Pair Corralation between High Tech and Daihan Pharmaceutical
Assuming the 90 days trading horizon High Tech Pharm is expected to under-perform the Daihan Pharmaceutical. In addition to that, High Tech is 2.5 times more volatile than Daihan Pharmaceutical CoLtd. It trades about -0.04 of its total potential returns per unit of risk. Daihan Pharmaceutical CoLtd is currently generating about 0.07 per unit of volatility. If you would invest 2,635,000 in Daihan Pharmaceutical CoLtd on September 2, 2024 and sell it today you would earn a total of 105,000 from holding Daihan Pharmaceutical CoLtd or generate 3.98% return on investment over 90 days.

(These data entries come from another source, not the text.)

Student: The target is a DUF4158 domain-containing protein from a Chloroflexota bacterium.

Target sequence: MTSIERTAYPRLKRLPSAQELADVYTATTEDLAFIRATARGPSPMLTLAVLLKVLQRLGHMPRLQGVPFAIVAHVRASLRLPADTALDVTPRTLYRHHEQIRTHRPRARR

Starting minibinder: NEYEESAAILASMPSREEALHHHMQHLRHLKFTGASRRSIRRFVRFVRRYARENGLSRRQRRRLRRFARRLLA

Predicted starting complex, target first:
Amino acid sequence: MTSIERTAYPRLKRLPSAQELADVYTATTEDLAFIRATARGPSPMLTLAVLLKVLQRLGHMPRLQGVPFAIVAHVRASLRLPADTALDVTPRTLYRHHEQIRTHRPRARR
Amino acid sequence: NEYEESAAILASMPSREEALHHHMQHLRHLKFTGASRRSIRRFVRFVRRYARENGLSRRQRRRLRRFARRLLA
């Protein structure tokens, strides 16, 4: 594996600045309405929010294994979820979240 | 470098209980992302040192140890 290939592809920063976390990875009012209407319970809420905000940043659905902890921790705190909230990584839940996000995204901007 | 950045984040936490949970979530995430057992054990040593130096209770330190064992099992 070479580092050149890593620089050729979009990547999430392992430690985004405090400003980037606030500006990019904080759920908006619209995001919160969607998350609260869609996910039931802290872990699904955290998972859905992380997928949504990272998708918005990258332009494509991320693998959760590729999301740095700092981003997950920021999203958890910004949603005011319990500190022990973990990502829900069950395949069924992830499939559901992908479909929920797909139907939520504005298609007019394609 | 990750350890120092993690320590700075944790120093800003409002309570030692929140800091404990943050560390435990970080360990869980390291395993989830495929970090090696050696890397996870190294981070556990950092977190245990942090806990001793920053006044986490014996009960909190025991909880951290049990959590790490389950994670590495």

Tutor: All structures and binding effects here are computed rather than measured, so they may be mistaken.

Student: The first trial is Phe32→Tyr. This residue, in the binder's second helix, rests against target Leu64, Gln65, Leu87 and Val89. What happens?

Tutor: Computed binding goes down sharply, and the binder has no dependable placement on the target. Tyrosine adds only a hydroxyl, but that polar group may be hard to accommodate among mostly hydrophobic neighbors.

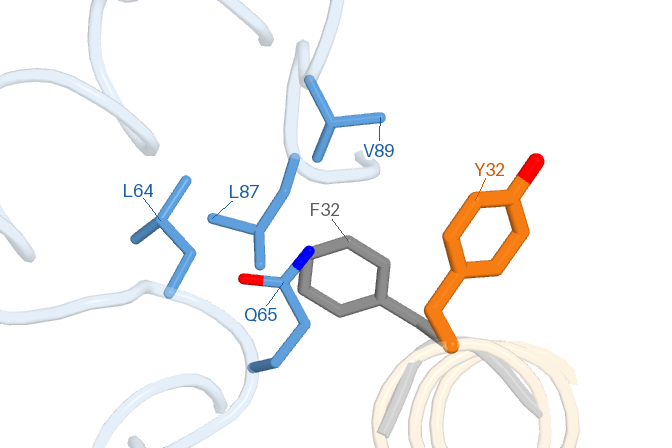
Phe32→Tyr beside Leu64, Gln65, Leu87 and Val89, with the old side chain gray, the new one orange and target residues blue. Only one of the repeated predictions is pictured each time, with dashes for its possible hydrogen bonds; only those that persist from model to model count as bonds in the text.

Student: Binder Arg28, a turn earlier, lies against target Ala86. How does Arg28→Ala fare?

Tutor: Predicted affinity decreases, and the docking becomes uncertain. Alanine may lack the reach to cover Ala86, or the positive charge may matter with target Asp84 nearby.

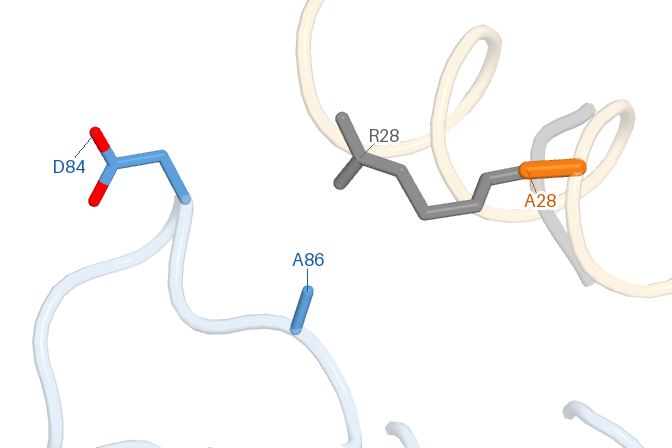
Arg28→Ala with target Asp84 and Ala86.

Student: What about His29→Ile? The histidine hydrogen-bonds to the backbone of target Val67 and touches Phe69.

Time Period | 3 Months [change] |
Direction | Moves Against |
Strength | Very Weak |
Accuracy | 100.0% |
Values | Daily Returns |
High Tech Pharm vs. Daihan Pharmaceutical CoLtd
Performance |
Timeline |
High Tech Pharm |
Daihan Pharmaceutical |
High Tech and Daihan Pharmaceutical Volatility Contrast
Predicted Return Density |
Returns |
Pair Trading with High Tech and Daihan Pharmaceutical
The main advantage of trading using opposite High Tech and Daihan Pharmaceutical positions is that it hedges away some unsystematic risk. Because of two separate transactions, even if High Tech position performs unexpectedly, Daihan Pharmaceutical can make up some of the losses. Pair trading also minimizes risk from directional movements in the market. For example, if an entire industry or sector drops because of unexpected headlines, the short position in Daihan Pharmaceutical will offset losses from the drop in Daihan Pharmaceutical's long position.The idea behind High Tech Pharm and Daihan Pharmaceutical CoLtd pairs trading is to make the combined position market-neutral, meaning the overall market's direction will not affect its win or loss (or potential downside or upside). This can be achieved by designing a pairs trade with two highly correlated stocks or equities that operate in a similar space or sector, making it possible to obtain profits through simple and relatively low-risk investment.Check out your portfolio center.Note that this page's information should be used as a complementary analysis to find the right mix of equity instruments to add to your existing portfolios or create a brand new portfolio. You can also try the Companies Directory module to evaluate performance of over 100,000 Stocks, Funds, and ETFs against different fundamentals.